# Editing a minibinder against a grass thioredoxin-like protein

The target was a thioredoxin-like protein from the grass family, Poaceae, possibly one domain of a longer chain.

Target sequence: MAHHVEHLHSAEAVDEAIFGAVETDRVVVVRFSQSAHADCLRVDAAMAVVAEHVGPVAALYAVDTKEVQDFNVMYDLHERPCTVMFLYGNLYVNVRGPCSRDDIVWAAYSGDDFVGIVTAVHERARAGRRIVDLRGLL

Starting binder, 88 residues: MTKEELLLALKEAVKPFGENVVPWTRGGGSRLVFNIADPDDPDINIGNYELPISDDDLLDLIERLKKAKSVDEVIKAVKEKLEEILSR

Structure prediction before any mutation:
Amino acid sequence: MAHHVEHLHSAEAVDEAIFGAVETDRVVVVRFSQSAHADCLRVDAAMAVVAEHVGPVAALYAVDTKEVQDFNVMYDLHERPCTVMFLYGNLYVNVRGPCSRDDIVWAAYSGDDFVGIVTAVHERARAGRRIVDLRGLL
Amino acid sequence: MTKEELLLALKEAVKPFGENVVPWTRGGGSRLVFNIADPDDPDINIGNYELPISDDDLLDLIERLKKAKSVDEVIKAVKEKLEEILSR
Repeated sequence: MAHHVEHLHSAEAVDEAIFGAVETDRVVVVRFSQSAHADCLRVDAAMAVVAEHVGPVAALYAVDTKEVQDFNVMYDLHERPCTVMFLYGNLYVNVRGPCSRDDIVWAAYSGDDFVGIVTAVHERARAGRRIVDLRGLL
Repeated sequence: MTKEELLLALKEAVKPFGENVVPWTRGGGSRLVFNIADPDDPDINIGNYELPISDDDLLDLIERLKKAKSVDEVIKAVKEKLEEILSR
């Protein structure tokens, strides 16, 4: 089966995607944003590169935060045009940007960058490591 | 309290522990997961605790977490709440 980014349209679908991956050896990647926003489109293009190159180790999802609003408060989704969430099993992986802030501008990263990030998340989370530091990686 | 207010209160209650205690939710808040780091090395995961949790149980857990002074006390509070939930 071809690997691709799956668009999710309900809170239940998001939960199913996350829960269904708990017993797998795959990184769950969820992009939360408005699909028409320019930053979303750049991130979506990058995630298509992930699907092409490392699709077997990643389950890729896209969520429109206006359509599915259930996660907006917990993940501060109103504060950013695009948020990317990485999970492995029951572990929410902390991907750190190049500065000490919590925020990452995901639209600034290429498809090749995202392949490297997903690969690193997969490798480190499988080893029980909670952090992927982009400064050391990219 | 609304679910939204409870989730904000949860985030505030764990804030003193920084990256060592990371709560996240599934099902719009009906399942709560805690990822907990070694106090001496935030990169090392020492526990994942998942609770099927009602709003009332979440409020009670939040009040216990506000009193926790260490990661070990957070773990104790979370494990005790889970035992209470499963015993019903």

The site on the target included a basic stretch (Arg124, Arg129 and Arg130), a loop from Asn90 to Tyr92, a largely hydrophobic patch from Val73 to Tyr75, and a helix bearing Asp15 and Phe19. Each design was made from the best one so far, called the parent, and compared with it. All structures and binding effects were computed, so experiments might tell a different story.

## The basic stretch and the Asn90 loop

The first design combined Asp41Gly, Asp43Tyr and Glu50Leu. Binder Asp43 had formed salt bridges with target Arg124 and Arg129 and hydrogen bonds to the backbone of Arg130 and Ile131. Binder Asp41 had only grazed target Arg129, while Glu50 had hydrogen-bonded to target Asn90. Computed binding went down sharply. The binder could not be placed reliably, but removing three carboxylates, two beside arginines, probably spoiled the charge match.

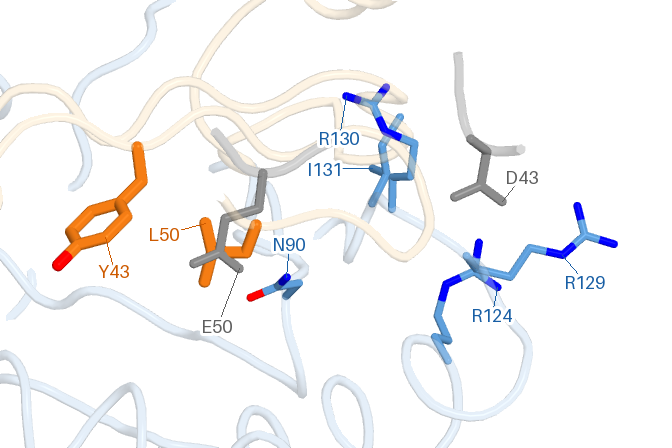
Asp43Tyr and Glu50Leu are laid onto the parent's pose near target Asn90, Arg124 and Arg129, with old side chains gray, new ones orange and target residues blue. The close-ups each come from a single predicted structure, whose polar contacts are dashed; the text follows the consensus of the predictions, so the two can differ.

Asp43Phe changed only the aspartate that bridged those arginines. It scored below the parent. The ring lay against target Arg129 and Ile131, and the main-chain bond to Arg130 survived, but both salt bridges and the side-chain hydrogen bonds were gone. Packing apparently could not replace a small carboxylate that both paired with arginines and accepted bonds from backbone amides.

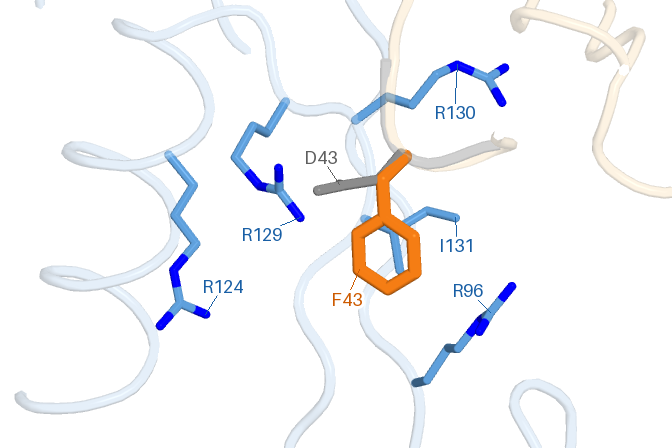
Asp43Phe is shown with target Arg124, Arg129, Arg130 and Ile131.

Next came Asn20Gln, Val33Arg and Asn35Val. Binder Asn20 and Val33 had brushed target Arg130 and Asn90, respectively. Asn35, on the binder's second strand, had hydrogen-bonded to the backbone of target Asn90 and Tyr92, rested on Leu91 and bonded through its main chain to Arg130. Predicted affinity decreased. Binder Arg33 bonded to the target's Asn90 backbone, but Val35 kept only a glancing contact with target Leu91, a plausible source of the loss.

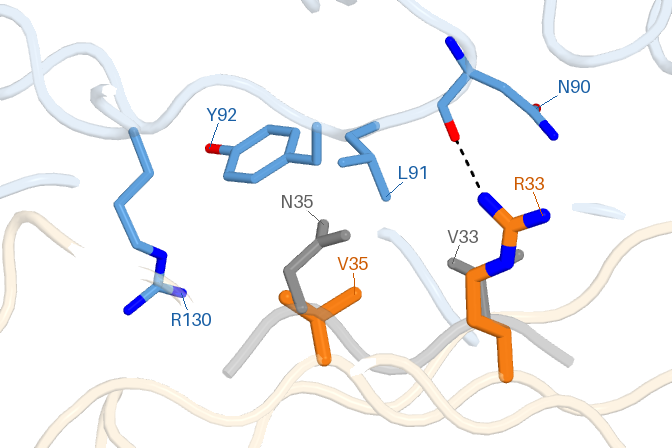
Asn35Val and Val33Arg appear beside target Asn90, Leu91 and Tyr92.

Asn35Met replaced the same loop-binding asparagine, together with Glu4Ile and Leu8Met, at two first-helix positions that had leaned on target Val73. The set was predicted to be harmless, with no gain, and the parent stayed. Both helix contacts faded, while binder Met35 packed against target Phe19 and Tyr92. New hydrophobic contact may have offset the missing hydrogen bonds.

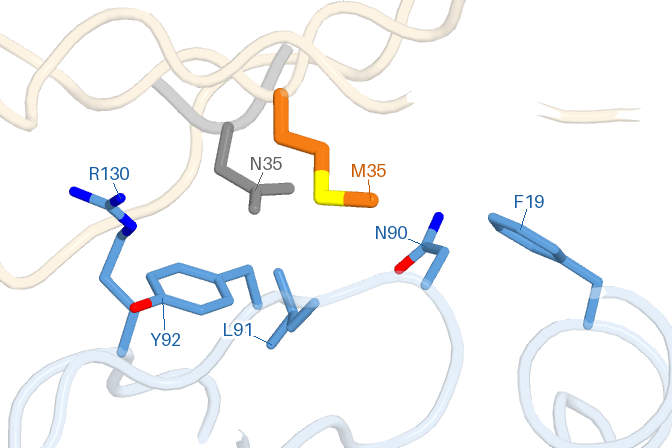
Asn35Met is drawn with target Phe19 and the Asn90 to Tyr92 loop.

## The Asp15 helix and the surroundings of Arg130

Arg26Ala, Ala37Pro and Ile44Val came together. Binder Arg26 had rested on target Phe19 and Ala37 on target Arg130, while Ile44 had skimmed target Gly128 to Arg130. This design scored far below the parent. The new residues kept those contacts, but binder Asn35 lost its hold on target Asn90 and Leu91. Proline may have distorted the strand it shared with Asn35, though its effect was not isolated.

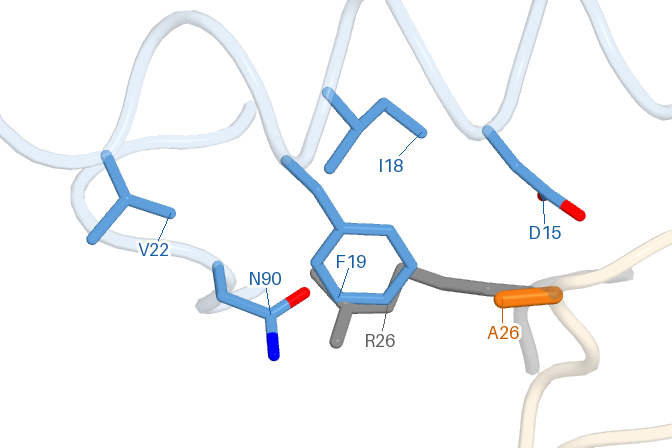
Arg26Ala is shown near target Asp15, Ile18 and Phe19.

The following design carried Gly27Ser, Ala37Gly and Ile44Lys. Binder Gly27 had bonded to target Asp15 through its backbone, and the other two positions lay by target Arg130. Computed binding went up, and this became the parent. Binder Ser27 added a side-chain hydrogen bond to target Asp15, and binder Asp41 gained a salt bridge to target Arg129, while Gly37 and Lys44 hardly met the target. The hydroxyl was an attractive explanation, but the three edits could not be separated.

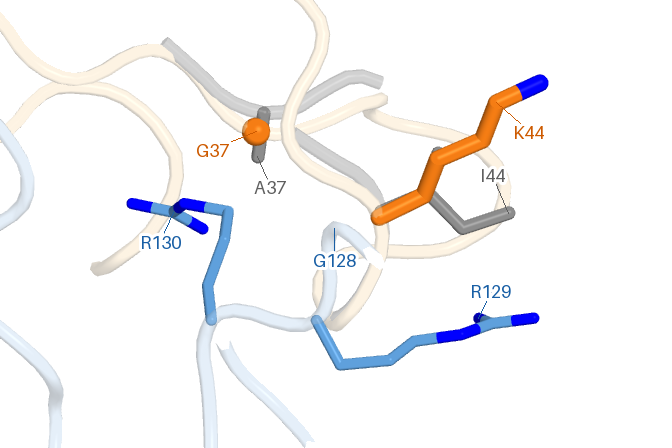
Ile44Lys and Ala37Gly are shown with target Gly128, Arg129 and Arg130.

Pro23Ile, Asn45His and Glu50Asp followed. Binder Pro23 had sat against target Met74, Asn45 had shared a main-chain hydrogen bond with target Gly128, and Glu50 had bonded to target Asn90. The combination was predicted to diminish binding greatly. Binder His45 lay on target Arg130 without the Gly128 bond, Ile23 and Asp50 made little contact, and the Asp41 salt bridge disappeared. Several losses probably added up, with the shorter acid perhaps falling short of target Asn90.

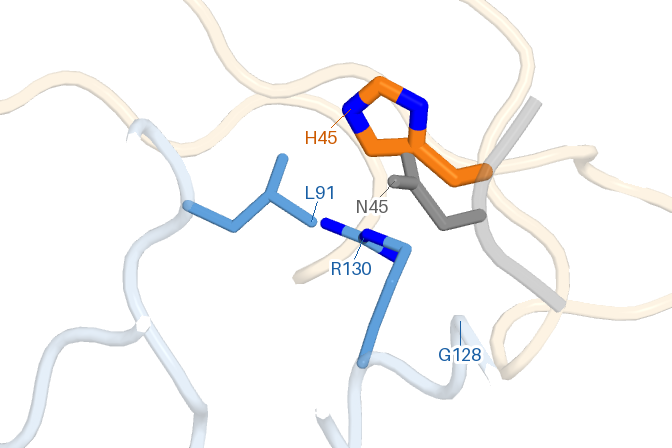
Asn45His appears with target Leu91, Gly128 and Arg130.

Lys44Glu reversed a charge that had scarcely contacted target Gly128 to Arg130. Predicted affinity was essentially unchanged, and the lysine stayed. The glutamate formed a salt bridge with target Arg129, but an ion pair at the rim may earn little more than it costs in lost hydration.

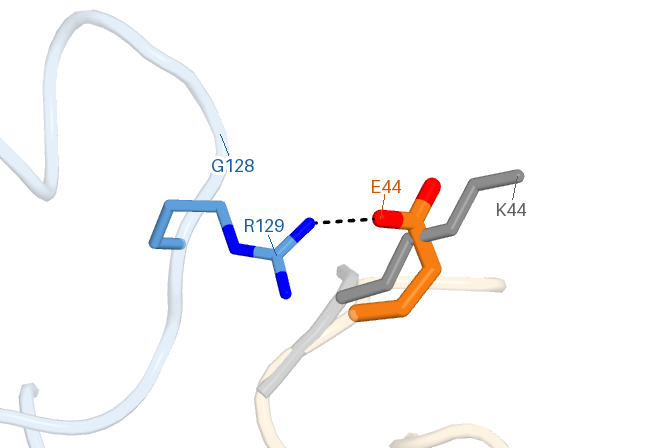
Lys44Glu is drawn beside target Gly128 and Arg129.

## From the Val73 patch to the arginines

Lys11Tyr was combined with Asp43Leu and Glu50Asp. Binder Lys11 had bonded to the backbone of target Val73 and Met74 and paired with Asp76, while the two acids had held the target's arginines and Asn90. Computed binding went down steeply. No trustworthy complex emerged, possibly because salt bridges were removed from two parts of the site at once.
━━━
WORK REQUIRED
Search the entries for the string "residues" and collect each line that has it.

EXERCISE SOLUTION
Starting binder, 88 residues: MTKEELLLALKEAVKPFGENVVPWTRGGGSRLVFNIADPDDPDINIGNYELPISDDDLLDLIERLKKAKSVDEVIKAVKEKLEEILSR
Asp43Tyr and Glu50Leu are laid onto the parent's pose near target Asn90, Arg124 and Arg129, with old side chains gray, new ones orange and target residues blue. The close-ups each come from a single predicted structure, whose polar contacts are dashed; the text follows the consensus of the predictions, so the two can differ.
Arg26Ala, Ala37Pro and Ile44Val came together. Binder Arg26 had rested on target Phe19 and Ala37 on target Arg130, while Ile44 had skimmed target Gly128 to Arg130. This design scored far below the parent. The new residues kept those contacts, but binder Asn35 lost its hold on target Asn90 and Leu91. Proline may have distorted the strand it shared with Asn35, though its effect was not isolated.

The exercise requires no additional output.